TASK REQUIREMENTS ->
Pull out each line of the records holding the string "against".

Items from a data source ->
# # #

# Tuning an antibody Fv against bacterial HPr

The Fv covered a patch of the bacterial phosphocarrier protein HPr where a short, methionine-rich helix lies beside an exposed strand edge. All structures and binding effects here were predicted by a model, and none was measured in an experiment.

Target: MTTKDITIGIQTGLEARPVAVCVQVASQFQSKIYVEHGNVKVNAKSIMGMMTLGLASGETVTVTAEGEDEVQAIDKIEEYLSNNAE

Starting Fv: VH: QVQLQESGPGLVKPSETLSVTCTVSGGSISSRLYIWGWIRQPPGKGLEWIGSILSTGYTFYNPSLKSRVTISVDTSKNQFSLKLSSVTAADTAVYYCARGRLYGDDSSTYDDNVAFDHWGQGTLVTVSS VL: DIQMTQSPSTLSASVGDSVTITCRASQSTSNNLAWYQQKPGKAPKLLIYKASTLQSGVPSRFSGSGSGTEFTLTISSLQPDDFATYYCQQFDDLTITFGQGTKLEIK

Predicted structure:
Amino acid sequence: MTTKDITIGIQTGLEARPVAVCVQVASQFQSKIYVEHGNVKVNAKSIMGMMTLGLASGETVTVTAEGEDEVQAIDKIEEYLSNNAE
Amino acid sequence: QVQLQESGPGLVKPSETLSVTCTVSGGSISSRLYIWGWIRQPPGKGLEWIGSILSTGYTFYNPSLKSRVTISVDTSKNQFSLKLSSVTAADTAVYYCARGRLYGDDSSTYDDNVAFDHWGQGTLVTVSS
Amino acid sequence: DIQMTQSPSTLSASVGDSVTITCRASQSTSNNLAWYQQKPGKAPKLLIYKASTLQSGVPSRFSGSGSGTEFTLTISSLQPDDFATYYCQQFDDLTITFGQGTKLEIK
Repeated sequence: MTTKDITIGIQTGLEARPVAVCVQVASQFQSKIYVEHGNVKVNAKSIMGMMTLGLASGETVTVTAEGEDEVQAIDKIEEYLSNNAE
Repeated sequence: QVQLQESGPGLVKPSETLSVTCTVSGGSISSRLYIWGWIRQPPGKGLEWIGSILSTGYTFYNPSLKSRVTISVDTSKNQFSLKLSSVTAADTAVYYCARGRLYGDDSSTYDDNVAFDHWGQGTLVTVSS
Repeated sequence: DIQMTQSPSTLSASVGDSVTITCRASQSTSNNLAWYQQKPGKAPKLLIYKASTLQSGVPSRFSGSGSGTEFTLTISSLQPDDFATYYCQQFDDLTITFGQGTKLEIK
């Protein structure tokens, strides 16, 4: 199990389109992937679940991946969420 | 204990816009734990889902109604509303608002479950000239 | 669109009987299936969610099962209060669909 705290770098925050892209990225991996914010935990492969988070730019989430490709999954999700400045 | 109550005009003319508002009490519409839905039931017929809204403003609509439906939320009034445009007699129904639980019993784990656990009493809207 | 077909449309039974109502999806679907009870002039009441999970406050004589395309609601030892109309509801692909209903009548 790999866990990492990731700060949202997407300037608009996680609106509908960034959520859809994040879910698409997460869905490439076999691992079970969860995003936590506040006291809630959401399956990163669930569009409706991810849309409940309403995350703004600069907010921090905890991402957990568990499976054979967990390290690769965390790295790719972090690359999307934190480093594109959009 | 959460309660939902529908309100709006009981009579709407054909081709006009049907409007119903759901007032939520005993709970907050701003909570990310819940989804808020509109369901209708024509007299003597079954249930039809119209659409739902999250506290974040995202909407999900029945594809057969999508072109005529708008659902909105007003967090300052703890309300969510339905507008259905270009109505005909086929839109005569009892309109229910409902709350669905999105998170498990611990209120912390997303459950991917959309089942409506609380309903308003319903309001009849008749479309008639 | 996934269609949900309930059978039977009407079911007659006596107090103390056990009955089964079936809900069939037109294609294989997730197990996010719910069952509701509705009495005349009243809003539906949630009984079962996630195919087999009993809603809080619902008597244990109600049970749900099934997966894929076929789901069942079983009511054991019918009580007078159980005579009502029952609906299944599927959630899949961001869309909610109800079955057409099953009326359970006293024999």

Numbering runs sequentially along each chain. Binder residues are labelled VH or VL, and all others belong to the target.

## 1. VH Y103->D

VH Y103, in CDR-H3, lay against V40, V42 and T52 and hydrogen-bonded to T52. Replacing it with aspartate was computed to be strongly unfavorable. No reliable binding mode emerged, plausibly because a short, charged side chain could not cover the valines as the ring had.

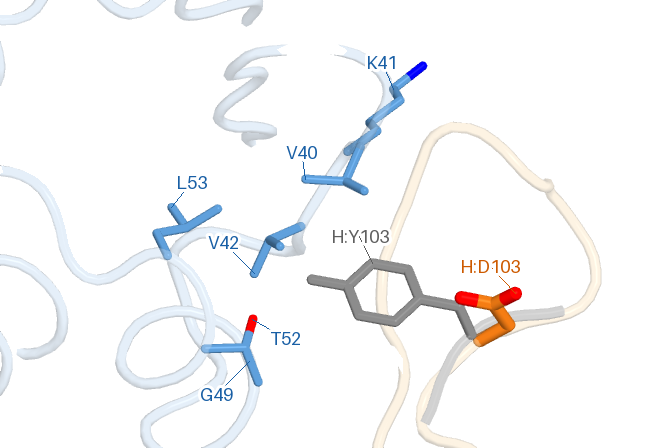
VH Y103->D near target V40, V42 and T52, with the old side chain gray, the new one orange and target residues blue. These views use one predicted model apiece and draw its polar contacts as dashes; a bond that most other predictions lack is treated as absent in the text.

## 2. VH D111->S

# # #

SOLVED EXERCISE ->
# Tuning an antibody Fv against bacterial HPr
VH Y103, in CDR-H3, lay against V40, V42 and T52 and hydrogen-bonded to T52. Replacing it with aspartate was computed to be strongly unfavorable. No reliable binding mode emerged, plausibly because a short, charged side chain could not cover the valines as the ring had.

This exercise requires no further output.